The President’s recent appointment of Cooper Kruah has hit a wall with his confirmation hearing apparently in limbo amid reports that the nomination has been quietly withdrawn.
The Robert Flight Information Region that was established in 1978 through a ratified agreement by Mano River Union Countries was revised in 2022 giving tenure positions to its appointed Secretary Generals. Article 3(4) provides for a tenure of 4years for the Secretary General for administration and a position being occupied by Liberia for which Lasana B. Sannor was reappointed by former President Weah.
However, Sannor’s appointment raised a red flag from the new government with some Unity Party officials arguing that under the agreement with the Mano River Union, the position is not one the President can make but one which has to be done by the council of ministers of Transport by the three Mano River countries, preceded by a letter from the Minister of Transport in Liberia.
It is an argument from Unity Party stalwarts, FrontPageAfrica has gathered, that led to Sannor losing his claim on the position because President Weah did not have the authority to appoint him.

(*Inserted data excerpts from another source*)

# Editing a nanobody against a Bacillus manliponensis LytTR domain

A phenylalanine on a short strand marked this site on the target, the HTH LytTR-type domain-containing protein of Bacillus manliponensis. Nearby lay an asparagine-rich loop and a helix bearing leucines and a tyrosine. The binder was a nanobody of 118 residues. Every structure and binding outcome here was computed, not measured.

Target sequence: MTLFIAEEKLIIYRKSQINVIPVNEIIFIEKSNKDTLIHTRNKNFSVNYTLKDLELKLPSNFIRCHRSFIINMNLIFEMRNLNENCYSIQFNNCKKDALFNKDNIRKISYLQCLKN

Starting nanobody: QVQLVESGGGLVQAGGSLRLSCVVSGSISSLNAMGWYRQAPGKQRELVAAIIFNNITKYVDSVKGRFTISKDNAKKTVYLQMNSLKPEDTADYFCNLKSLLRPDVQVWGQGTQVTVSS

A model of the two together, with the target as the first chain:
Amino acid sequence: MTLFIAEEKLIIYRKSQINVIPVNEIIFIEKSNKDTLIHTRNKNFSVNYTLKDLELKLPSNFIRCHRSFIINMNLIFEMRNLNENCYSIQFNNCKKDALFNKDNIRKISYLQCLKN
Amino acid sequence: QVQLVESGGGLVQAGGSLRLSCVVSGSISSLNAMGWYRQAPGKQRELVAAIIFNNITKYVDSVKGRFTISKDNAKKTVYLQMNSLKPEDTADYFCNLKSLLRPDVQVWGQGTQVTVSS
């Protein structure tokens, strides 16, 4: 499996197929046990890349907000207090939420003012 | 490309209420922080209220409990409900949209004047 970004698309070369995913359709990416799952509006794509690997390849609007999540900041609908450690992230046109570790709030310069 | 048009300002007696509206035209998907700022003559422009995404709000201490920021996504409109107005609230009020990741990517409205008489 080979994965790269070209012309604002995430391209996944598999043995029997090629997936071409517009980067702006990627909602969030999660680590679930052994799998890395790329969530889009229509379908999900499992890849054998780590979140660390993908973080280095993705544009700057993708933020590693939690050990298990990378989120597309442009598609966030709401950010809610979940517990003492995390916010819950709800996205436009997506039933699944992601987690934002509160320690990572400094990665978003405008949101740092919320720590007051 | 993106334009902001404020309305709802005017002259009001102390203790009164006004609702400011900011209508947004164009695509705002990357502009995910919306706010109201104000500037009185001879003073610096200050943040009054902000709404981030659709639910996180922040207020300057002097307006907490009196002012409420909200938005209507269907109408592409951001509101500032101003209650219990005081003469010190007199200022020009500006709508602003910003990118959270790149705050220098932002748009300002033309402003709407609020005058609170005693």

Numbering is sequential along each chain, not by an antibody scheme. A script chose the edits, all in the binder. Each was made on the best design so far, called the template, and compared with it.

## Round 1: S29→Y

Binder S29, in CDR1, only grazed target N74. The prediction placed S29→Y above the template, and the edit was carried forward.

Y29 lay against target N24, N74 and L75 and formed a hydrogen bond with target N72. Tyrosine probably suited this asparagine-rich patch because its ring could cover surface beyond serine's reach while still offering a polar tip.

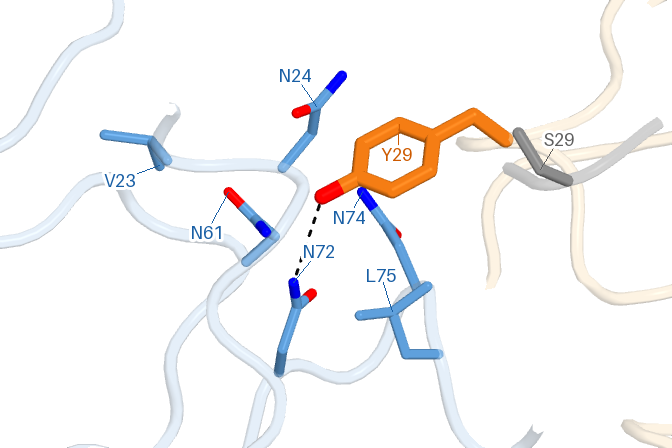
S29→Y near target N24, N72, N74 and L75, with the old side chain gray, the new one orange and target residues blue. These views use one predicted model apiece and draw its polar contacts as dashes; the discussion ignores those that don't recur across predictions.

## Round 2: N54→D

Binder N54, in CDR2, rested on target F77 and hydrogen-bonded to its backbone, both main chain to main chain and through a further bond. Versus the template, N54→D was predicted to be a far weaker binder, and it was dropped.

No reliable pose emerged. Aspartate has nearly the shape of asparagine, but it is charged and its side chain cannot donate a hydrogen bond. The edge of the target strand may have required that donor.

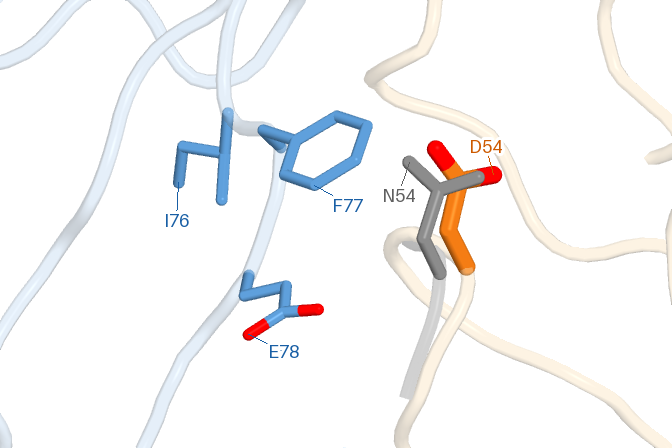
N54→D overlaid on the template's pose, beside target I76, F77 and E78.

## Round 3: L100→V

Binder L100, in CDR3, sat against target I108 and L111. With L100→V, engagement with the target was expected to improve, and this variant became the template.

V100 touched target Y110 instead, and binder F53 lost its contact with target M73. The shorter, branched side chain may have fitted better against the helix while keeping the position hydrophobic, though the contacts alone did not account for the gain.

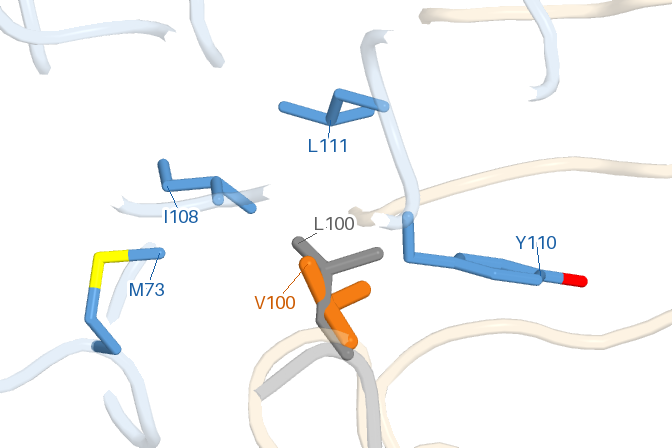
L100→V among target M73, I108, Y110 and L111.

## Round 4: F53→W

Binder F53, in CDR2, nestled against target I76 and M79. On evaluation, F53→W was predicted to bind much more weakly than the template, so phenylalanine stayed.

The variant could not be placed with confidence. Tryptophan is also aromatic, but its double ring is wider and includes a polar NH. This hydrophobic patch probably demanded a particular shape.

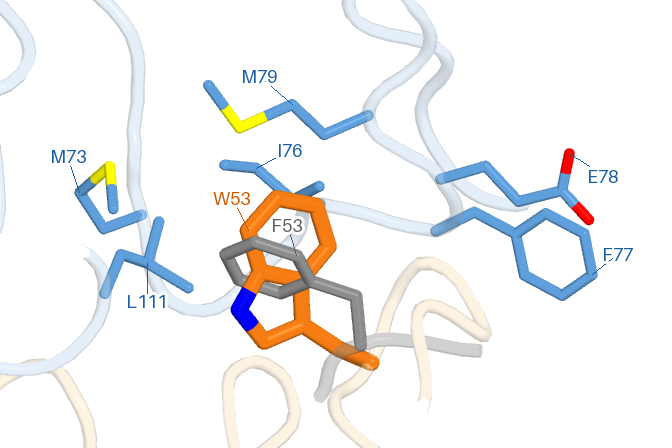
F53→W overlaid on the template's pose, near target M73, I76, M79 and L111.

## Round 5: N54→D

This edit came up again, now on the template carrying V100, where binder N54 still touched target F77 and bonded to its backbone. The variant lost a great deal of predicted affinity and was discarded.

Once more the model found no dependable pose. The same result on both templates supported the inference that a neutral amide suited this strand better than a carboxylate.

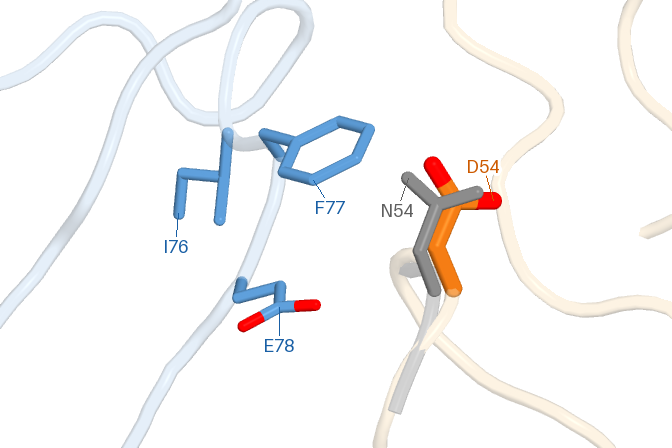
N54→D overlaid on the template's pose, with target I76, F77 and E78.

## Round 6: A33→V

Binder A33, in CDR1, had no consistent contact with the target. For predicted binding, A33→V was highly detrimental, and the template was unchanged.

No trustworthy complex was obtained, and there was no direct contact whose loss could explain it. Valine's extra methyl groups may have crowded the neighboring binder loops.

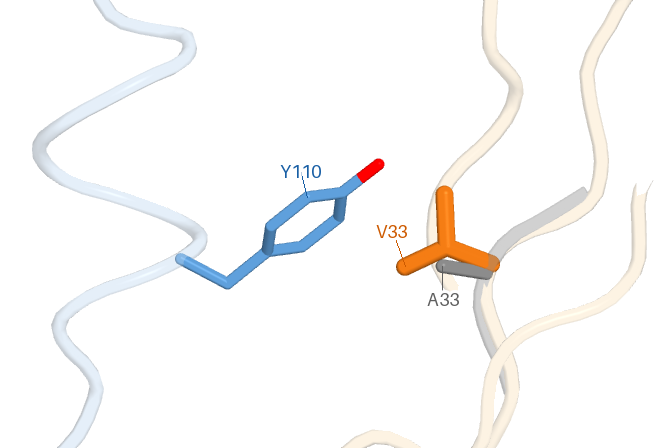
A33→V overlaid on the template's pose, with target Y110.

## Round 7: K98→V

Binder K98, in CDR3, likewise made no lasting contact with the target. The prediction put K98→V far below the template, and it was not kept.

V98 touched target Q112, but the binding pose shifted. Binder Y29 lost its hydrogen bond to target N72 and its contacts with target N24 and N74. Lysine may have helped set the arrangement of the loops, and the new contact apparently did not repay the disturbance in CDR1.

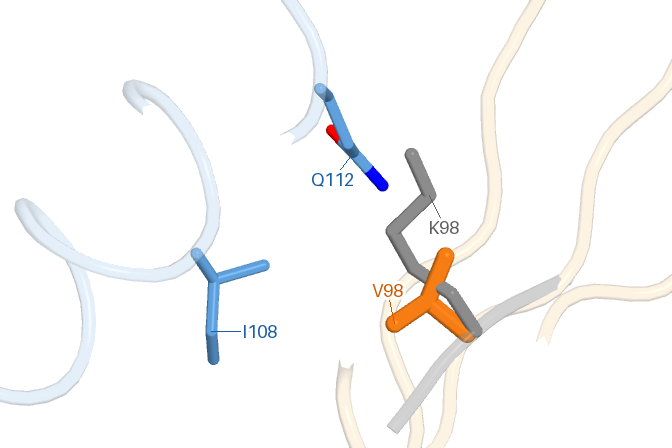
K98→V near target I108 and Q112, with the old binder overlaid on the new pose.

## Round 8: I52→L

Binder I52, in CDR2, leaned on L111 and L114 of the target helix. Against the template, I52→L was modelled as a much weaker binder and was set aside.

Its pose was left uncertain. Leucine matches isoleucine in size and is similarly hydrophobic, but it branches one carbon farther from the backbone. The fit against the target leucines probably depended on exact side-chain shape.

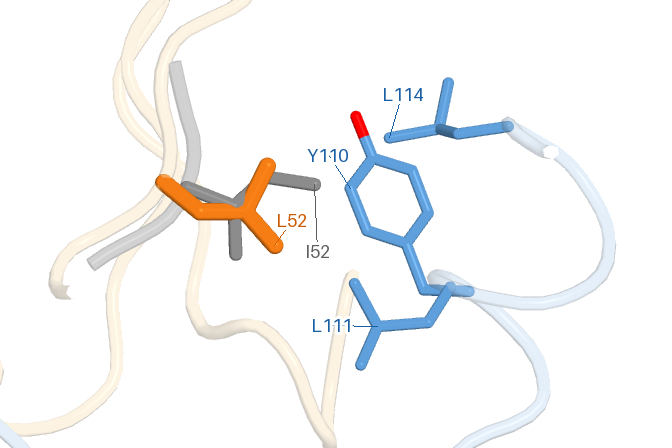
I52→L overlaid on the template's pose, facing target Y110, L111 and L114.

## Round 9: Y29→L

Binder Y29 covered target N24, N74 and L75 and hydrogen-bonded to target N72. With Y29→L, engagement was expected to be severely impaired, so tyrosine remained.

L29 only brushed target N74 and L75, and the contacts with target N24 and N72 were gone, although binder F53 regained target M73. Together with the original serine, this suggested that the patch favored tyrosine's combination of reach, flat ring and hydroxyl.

Last week, Sannor came under attack by outsiders calling for his ouster from the position. Sannor has been in the position since 2018 when he was first appointed by President Weah.
Sannor told FrontPageAfrica after the incident that he was attacked by men believed to be supporters of the Unity Party. “They demanded I leave my office or be made to leave as it is their job and time. They made all sorts of threats to my life and that of my family. I am calling on the ruling establishment/ government to please intervene as I am not taking this for granted.”
Eyebrows Being Raised
In recent days, FrontPageAfrica has learned that a number of Unity Party supporters have been pushing for the position and aiming to have Sannor replaced, despite what Sannor believed to be a tenured position.
FrontPageAfrica was later informed that although Sannor had a letter from the President, his argument to stay on the job did not hold.
The controversy over appointments is causing serious embarrassment for the president amid leaks and sudden withdrawals of nominees on social media. It is unclear why Vice President Koung chose to push through an appointment of someone wanted for theft of property and fraud by the United States government, to such an important position, flying the flag of Liberia in the West African subregion.
President Boakai was very critical of his predecessor George Weah’s reign. “We see hard times, we see disfunction, we see culture of impunity, we see corruption in high and low places. It is these and similar conditions that we have come to RESCUE,” the President said during his inauguration.
Although the President pledge to act in the first hundred days of his administration, and then diligently pursue the Unity Party’s rescue mission, the wave of appointments without proper vetting is raising eyebrows both at home and abroad.